◆ **Recorded data**
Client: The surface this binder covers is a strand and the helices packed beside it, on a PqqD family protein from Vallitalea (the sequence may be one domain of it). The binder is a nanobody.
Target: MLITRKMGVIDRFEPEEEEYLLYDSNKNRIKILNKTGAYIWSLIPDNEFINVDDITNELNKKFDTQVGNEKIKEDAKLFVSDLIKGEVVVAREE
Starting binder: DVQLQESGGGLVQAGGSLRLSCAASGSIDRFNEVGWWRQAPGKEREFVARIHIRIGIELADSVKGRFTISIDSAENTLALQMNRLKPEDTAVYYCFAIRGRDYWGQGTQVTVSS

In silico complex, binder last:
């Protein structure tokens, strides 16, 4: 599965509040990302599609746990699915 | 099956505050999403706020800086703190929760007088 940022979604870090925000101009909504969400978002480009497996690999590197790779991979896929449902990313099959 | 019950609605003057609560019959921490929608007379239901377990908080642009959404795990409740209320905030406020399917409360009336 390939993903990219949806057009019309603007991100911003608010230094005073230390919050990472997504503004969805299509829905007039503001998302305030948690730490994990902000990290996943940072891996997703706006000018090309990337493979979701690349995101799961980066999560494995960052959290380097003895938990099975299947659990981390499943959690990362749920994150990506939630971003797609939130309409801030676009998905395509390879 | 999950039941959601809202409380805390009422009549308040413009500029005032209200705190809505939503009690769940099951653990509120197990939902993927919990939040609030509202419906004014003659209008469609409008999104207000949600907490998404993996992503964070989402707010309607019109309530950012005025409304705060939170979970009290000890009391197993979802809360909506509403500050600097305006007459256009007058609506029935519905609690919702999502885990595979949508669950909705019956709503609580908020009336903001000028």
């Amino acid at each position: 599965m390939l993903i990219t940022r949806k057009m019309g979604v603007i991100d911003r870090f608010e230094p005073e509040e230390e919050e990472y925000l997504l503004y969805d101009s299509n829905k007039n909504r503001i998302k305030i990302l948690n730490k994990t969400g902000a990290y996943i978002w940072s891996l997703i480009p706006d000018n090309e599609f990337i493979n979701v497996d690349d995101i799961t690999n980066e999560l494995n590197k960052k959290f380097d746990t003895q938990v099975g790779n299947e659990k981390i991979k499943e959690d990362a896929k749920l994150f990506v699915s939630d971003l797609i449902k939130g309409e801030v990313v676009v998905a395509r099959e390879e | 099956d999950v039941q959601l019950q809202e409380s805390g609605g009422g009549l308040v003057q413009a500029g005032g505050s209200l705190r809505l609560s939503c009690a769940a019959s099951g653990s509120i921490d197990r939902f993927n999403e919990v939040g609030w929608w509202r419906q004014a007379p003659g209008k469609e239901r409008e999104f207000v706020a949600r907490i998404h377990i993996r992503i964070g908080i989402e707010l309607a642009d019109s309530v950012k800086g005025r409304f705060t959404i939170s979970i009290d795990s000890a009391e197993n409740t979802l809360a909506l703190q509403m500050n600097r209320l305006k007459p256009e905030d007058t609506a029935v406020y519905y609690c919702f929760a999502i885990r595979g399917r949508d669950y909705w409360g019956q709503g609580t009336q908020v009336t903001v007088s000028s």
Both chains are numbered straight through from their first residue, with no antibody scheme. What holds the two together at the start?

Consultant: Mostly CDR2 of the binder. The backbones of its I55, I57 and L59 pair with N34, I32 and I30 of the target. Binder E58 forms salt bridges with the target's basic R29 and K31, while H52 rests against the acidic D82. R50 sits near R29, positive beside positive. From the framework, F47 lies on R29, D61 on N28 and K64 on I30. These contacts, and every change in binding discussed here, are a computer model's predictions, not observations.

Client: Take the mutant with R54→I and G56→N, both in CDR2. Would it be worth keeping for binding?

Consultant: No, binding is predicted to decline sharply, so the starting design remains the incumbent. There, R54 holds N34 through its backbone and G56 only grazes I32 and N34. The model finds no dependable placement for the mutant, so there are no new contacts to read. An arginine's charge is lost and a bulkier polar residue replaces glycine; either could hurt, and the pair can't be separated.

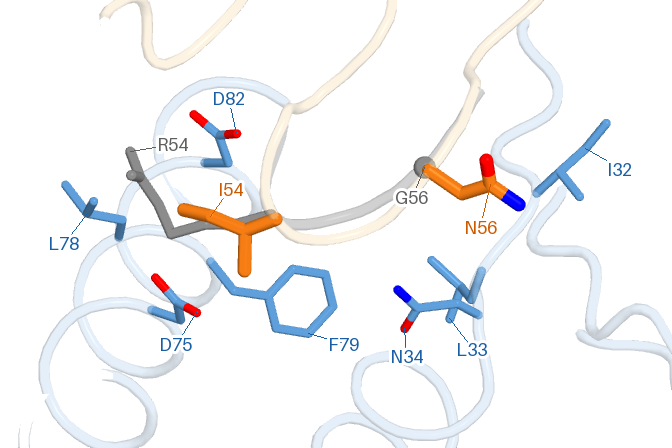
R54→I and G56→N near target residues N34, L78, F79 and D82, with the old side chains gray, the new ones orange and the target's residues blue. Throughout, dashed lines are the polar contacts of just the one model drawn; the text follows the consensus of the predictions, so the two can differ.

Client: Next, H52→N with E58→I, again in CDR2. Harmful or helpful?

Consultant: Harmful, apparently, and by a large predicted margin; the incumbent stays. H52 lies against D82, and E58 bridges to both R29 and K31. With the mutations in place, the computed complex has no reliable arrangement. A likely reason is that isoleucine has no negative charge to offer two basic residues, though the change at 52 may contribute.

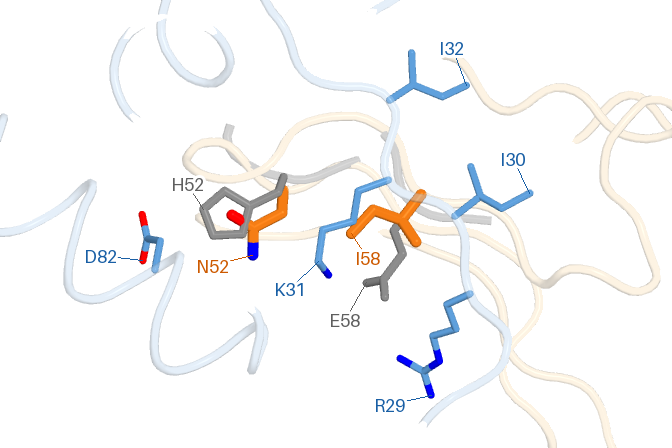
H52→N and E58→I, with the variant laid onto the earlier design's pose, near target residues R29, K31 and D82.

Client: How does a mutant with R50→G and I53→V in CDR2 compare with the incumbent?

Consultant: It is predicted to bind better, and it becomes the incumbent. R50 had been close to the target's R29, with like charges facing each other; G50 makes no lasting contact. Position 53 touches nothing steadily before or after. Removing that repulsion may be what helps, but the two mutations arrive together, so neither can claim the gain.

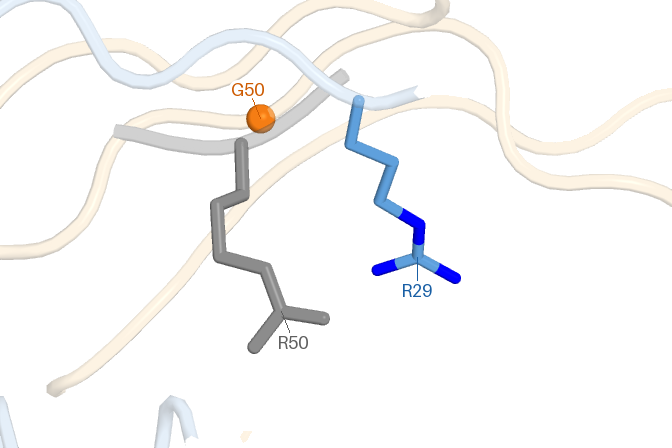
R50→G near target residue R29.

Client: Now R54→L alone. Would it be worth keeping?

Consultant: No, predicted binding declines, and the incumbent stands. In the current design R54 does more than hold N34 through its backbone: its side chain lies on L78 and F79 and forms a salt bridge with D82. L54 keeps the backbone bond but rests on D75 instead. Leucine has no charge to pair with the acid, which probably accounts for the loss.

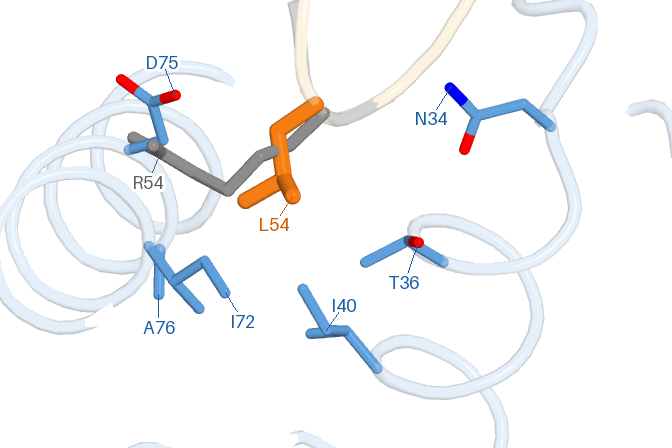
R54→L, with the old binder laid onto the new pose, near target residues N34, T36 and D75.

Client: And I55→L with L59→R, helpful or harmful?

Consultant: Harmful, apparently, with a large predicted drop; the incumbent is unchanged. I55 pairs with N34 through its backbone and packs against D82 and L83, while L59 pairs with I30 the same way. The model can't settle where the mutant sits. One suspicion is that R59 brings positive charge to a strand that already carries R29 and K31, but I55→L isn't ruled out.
* * *
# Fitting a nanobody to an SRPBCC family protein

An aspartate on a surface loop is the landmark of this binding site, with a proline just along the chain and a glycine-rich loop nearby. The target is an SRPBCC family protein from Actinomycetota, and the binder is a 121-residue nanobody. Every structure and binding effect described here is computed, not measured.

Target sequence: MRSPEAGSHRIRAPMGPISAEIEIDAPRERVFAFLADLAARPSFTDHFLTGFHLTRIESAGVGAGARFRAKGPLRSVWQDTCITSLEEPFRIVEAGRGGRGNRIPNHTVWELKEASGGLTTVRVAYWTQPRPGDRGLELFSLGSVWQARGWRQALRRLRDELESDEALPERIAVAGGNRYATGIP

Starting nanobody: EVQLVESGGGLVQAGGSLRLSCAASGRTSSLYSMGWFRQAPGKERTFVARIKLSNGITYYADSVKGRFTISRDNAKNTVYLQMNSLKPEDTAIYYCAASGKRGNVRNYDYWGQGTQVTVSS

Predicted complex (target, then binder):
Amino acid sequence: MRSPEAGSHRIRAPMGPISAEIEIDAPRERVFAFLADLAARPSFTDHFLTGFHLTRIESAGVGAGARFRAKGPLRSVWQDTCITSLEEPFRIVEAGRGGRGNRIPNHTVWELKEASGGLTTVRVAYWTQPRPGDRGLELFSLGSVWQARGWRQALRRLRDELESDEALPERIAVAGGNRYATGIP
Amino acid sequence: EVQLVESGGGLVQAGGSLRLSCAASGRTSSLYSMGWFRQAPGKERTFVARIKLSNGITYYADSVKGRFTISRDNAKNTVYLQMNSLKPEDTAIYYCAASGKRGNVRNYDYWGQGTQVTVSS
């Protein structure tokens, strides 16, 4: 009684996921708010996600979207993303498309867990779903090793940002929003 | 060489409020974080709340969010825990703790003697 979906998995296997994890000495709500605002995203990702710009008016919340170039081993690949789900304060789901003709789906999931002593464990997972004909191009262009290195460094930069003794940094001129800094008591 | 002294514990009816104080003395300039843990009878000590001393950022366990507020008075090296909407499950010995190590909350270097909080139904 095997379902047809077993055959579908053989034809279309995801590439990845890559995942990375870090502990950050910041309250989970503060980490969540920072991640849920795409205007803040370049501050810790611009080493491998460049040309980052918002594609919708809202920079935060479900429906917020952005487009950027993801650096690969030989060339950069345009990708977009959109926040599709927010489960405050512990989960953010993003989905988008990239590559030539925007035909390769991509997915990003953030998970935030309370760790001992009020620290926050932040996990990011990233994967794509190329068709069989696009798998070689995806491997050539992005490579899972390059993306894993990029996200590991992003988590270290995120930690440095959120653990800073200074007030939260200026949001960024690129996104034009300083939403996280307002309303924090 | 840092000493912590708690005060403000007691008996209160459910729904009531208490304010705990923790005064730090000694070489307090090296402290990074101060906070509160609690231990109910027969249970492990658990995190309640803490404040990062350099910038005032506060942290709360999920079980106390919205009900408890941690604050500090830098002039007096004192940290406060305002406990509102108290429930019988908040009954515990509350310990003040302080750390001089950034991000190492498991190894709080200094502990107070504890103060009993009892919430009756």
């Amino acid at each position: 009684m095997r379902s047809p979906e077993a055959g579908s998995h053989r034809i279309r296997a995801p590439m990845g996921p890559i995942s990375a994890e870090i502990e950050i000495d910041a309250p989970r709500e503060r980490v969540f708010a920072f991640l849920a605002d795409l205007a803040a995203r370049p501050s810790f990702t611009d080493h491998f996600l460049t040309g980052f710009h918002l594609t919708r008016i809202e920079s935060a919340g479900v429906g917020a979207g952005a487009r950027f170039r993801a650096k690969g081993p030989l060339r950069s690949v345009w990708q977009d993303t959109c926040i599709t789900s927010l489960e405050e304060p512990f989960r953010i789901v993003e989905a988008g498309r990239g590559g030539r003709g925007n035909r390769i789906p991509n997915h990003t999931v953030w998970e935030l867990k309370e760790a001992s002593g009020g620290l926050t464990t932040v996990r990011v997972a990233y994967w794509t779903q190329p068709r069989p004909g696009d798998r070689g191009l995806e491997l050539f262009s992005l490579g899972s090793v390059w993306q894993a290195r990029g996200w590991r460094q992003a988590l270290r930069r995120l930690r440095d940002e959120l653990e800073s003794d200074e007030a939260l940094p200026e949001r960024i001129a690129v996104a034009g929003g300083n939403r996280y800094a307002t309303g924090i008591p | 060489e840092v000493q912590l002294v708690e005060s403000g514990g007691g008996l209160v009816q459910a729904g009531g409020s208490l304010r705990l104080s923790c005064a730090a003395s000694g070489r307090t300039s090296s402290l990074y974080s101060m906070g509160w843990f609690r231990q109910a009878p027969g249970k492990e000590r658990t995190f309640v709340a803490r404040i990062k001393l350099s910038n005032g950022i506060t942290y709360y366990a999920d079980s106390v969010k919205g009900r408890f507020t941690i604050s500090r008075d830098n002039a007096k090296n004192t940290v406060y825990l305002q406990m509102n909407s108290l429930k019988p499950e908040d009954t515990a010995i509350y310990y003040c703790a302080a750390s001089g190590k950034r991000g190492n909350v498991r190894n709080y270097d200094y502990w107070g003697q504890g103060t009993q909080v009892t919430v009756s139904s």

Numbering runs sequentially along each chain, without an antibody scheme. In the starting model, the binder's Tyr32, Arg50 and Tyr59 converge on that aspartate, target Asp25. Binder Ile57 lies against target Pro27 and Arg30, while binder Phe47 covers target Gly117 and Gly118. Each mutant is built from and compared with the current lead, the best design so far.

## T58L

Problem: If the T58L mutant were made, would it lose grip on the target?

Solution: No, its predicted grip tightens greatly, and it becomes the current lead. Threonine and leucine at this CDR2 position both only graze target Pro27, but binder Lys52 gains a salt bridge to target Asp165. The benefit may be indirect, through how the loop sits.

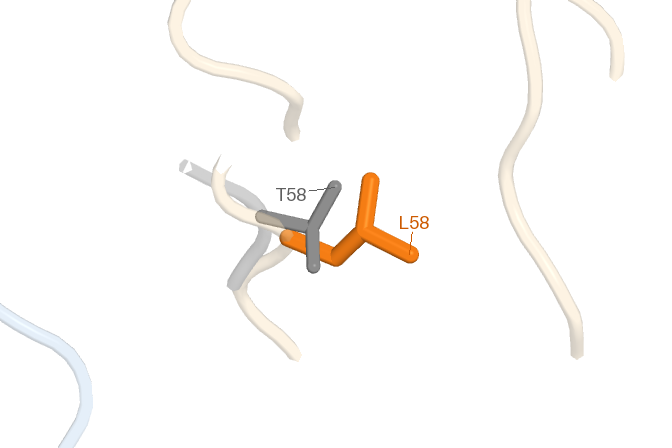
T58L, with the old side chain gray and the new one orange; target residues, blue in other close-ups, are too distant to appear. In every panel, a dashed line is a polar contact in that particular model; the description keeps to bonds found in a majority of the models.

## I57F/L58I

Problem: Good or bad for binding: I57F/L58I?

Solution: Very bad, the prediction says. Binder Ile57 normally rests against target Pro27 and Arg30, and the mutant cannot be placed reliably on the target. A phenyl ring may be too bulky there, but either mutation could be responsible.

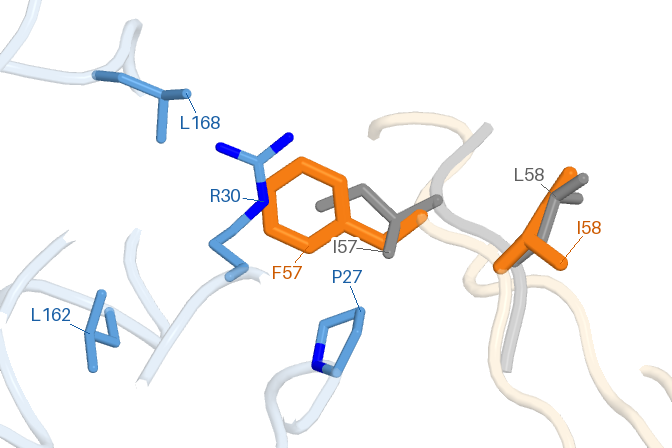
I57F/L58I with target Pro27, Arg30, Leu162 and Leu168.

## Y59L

◆ **Description of the task**
From the entries above, extract only the lines running from the one containing "Both chains are" through the one containing "Client: Take the", inclusive.

◆ **Response below**
Both chains are numbered straight through from their first residue, with no antibody scheme. What holds the two together at the start?

Consultant: Mostly CDR2 of the binder. The backbones of its I55, I57 and L59 pair with N34, I32 and I30 of the target. Binder E58 forms salt bridges with the target's basic R29 and K31, while H52 rests against the acidic D82. R50 sits near R29, positive beside positive. From the framework, F47 lies on R29, D61 on N28 and K64 on I30. These contacts, and every change in binding discussed here, are a computer model's predictions, not observations.

Client: Take the mutant with R54→I and G56→N, both in CDR2. Would it be worth keeping for binding?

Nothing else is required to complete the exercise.